* ACTIVITY
From the first line to the last, write out the records below exactly as they appear.

* INPUT RECORDS
==================================================

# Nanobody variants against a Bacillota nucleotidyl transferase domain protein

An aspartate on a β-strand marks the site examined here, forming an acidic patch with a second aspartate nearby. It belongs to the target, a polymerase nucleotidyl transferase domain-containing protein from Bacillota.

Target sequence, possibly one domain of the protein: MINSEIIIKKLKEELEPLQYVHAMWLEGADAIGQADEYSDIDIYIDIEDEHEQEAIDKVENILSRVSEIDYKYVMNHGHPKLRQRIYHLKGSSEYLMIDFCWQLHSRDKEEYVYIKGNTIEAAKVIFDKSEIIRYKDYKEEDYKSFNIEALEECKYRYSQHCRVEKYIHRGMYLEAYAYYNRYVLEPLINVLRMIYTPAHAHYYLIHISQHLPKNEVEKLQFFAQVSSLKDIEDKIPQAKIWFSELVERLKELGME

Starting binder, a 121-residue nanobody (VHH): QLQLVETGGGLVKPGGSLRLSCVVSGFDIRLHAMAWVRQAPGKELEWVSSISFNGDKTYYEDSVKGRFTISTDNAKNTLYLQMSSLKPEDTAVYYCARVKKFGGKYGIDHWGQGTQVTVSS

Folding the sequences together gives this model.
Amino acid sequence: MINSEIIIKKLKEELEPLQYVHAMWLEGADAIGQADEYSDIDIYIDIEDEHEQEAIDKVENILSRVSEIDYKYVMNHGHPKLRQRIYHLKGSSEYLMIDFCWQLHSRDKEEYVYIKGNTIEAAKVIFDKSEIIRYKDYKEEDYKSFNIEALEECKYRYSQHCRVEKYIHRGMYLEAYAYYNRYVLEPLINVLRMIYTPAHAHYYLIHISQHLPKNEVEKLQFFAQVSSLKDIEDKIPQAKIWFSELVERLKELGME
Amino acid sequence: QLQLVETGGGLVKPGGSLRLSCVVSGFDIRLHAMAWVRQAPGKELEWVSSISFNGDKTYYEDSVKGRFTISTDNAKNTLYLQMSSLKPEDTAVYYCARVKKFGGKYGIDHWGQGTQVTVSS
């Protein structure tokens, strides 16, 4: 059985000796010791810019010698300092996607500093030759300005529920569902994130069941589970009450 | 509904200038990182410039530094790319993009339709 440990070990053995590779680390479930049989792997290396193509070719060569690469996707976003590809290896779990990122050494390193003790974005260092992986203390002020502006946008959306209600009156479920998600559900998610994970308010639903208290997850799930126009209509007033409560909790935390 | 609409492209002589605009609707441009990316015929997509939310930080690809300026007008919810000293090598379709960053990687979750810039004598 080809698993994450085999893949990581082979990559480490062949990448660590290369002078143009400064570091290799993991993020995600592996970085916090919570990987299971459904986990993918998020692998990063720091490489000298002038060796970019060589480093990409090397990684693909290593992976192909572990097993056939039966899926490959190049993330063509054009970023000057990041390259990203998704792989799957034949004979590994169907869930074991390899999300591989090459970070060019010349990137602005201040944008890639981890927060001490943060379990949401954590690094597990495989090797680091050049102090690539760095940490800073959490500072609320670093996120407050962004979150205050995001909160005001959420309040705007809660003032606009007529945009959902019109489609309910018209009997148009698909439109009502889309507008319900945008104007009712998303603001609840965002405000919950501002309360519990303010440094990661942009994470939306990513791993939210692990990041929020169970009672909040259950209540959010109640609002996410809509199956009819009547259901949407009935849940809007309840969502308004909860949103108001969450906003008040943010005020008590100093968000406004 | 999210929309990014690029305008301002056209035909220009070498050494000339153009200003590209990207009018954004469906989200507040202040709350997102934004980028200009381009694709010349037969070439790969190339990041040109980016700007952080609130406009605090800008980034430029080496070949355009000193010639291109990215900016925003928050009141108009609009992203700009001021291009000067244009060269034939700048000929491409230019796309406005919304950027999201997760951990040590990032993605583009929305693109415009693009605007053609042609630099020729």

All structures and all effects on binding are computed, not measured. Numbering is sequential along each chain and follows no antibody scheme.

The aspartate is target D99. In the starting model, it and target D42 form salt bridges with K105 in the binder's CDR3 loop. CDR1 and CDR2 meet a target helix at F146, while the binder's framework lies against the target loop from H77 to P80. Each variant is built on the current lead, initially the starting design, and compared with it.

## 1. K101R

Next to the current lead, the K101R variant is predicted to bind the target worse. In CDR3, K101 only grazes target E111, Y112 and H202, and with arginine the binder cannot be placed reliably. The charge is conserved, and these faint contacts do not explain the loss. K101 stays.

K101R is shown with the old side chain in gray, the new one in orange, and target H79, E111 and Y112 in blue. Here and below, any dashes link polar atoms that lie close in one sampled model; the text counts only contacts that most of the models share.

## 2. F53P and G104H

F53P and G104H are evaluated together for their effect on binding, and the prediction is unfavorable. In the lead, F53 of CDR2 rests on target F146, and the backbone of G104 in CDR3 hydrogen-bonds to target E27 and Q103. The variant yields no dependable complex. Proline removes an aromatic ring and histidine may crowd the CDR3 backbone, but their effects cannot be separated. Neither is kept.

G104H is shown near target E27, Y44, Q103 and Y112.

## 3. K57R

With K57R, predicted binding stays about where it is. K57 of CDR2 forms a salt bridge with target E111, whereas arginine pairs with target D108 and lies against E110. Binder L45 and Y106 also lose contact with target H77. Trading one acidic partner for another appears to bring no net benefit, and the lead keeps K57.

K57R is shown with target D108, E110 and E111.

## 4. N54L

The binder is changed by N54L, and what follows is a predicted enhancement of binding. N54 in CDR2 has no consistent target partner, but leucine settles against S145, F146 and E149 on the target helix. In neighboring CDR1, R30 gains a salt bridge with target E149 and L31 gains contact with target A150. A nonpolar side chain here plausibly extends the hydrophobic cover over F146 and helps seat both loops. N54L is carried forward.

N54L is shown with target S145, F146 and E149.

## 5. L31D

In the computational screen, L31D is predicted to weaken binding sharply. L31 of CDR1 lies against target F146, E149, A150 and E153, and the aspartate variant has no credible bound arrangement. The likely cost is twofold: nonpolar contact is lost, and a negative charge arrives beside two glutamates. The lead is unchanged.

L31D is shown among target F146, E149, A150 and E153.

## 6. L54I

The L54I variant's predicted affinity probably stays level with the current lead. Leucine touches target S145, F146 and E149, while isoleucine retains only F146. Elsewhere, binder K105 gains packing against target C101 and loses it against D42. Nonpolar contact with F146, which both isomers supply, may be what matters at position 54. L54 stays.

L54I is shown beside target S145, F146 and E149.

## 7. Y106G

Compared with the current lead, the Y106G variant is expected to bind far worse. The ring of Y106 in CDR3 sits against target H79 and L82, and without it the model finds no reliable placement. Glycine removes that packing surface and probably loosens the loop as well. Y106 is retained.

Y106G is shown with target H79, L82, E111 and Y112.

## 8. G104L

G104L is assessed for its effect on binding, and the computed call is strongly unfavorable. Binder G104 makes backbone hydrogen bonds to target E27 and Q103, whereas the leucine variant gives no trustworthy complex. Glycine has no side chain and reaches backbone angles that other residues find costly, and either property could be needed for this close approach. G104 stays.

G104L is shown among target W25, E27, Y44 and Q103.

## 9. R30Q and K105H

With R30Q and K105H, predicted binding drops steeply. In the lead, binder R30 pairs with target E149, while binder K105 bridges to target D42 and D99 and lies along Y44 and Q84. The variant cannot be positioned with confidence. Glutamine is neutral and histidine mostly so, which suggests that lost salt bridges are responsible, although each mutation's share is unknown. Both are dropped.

==================================================

* TASK ANSWER
# Nanobody variants against a Bacillota nucleotidyl transferase domain protein

An aspartate on a β-strand marks the site examined here, forming an acidic patch with a second aspartate nearby. It belongs to the target, a polymerase nucleotidyl transferase domain-containing protein from Bacillota.

Target sequence, possibly one domain of the protein: MINSEIIIKKLKEELEPLQYVHAMWLEGADAIGQADEYSDIDIYIDIEDEHEQEAIDKVENILSRVSEIDYKYVMNHGHPKLRQRIYHLKGSSEYLMIDFCWQLHSRDKEEYVYIKGNTIEAAKVIFDKSEIIRYKDYKEEDYKSFNIEALEECKYRYSQHCRVEKYIHRGMYLEAYAYYNRYVLEPLINVLRMIYTPAHAHYYLIHISQHLPKNEVEKLQFFAQVSSLKDIEDKIPQAKIWFSELVERLKELGME

Starting binder, a 121-residue nanobody (VHH): QLQLVETGGGLVKPGGSLRLSCVVSGFDIRLHAMAWVRQAPGKELEWVSSISFNGDKTYYEDSVKGRFTISTDNAKNTLYLQMSSLKPEDTAVYYCARVKKFGGKYGIDHWGQGTQVTVSS

Folding the sequences together gives this model.
Amino acid sequence: MINSEIIIKKLKEELEPLQYVHAMWLEGADAIGQADEYSDIDIYIDIEDEHEQEAIDKVENILSRVSEIDYKYVMNHGHPKLRQRIYHLKGSSEYLMIDFCWQLHSRDKEEYVYIKGNTIEAAKVIFDKSEIIRYKDYKEEDYKSFNIEALEECKYRYSQHCRVEKYIHRGMYLEAYAYYNRYVLEPLINVLRMIYTPAHAHYYLIHISQHLPKNEVEKLQFFAQVSSLKDIEDKIPQAKIWFSELVERLKELGME
Amino acid sequence: QLQLVETGGGLVKPGGSLRLSCVVSGFDIRLHAMAWVRQAPGKELEWVSSISFNGDKTYYEDSVKGRFTISTDNAKNTLYLQMSSLKPEDTAVYYCARVKKFGGKYGIDHWGQGTQVTVSS
């Protein structure tokens, strides 16, 4: 059985000796010791810019010698300092996607500093030759300005529920569902994130069941589970009450 | 509904200038990182410039530094790319993009339709 440990070990053995590779680390479930049989792997290396193509070719060569690469996707976003590809290896779990990122050494390193003790974005260092992986203390002020502006946008959306209600009156479920998600559900998610994970308010639903208290997850799930126009209509007033409560909790935390 | 609409492209002589605009609707441009990316015929997509939310930080690809300026007008919810000293090598379709960053990687979750810039004598 080809698993994450085999893949990581082979990559480490062949990448660590290369002078143009400064570091290799993991993020995600592996970085916090919570990987299971459904986990993918998020692998990063720091490489000298002038060796970019060589480093990409090397990684693909290593992976192909572990097993056939039966899926490959190049993330063509054009970023000057990041390259990203998704792989799957034949004979590994169907869930074991390899999300591989090459970070060019010349990137602005201040944008890639981890927060001490943060379990949401954590690094597990495989090797680091050049102090690539760095940490800073959490500072609320670093996120407050962004979150205050995001909160005001959420309040705007809660003032606009007529945009959902019109489609309910018209009997148009698909439109009502889309507008319900945008104007009712998303603001609840965002405000919950501002309360519990303010440094990661942009994470939306990513791993939210692990990041929020169970009672909040259950209540959010109640609002996410809509199956009819009547259901949407009935849940809007309840969502308004909860949103108001969450906003008040943010005020008590100093968000406004 | 999210929309990014690029305008301002056209035909220009070498050494000339153009200003590209990207009018954004469906989200507040202040709350997102934004980028200009381009694709010349037969070439790969190339990041040109980016700007952080609130406009605090800008980034430029080496070949355009000193010639291109990215900016925003928050009141108009609009992203700009001021291009000067244009060269034939700048000929491409230019796309406005919304950027999201997760951990040590990032993605583009929305693109415009693009605007053609042609630099020729």

All structures and all effects on binding are computed, not measured. Numbering is sequential along each chain and follows no antibody scheme.

The aspartate is target D99. In the starting model, it and target D42 form salt bridges with K105 in the binder's CDR3 loop. CDR1 and CDR2 meet a target helix at F146, while the binder's framework lies against the target loop from H77 to P80. Each variant is built on the current lead, initially the starting design, and compared with it.

## 1. K101R

Next to the current lead, the K101R variant is predicted to bind the target worse. In CDR3, K101 only grazes target E111, Y112 and H202, and with arginine the binder cannot be placed reliably. The charge is conserved, and these faint contacts do not explain the loss. K101 stays.

K101R is shown with the old side chain in gray, the new one in orange, and target H79, E111 and Y112 in blue. Here and below, any dashes link polar atoms that lie close in one sampled model; the text counts only contacts that most of the models share.

## 2. F53P and G104H

F53P and G104H are evaluated together for their effect on binding, and the prediction is unfavorable. In the lead, F53 of CDR2 rests on target F146, and the backbone of G104 in CDR3 hydrogen-bonds to target E27 and Q103. The variant yields no dependable complex. Proline removes an aromatic ring and histidine may crowd the CDR3 backbone, but their effects cannot be separated. Neither is kept.

G104H is shown near target E27, Y44, Q103 and Y112.

## 3. K57R

With K57R, predicted binding stays about where it is. K57 of CDR2 forms a salt bridge with target E111, whereas arginine pairs with target D108 and lies against E110. Binder L45 and Y106 also lose contact with target H77. Trading one acidic partner for another appears to bring no net benefit, and the lead keeps K57.

K57R is shown with target D108, E110 and E111.

## 4. N54L

The binder is changed by N54L, and what follows is a predicted enhancement of binding. N54 in CDR2 has no consistent target partner, but leucine settles against S145, F146 and E149 on the target helix. In neighboring CDR1, R30 gains a salt bridge with target E149 and L31 gains contact with target A150. A nonpolar side chain here plausibly extends the hydrophobic cover over F146 and helps seat both loops. N54L is carried forward.

N54L is shown with target S145, F146 and E149.

## 5. L31D

In the computational screen, L31D is predicted to weaken binding sharply. L31 of CDR1 lies against target F146, E149, A150 and E153, and the aspartate variant has no credible bound arrangement. The likely cost is twofold: nonpolar contact is lost, and a negative charge arrives beside two glutamates. The lead is unchanged.

L31D is shown among target F146, E149, A150 and E153.

## 6. L54I

The L54I variant's predicted affinity probably stays level with the current lead. Leucine touches target S145, F146 and E149, while isoleucine retains only F146. Elsewhere, binder K105 gains packing against target C101 and loses it against D42. Nonpolar contact with F146, which both isomers supply, may be what matters at position 54. L54 stays.

L54I is shown beside target S145, F146 and E149.

## 7. Y106G

Compared with the current lead, the Y106G variant is expected to bind far worse. The ring of Y106 in CDR3 sits against target H79 and L82, and without it the model finds no reliable placement. Glycine removes that packing surface and probably loosens the loop as well. Y106 is retained.

Y106G is shown with target H79, L82, E111 and Y112.

## 8. G104L

G104L is assessed for its effect on binding, and the computed call is strongly unfavorable. Binder G104 makes backbone hydrogen bonds to target E27 and Q103, whereas the leucine variant gives no trustworthy complex. Glycine has no side chain and reaches backbone angles that other residues find costly, and either property could be needed for this close approach. G104 stays.

G104L is shown among target W25, E27, Y44 and Q103.

## 9. R30Q and K105H

With R30Q and K105H, predicted binding drops steeply. In the lead, binder R30 pairs with target E149, while binder K105 bridges to target D42 and D99 and lies along Y44 and Q84. The variant cannot be positioned with confidence. Glutamine is neutral and histidine mostly so, which suggests that lost salt bridges are responsible, although each mutation's share is unknown. Both are dropped.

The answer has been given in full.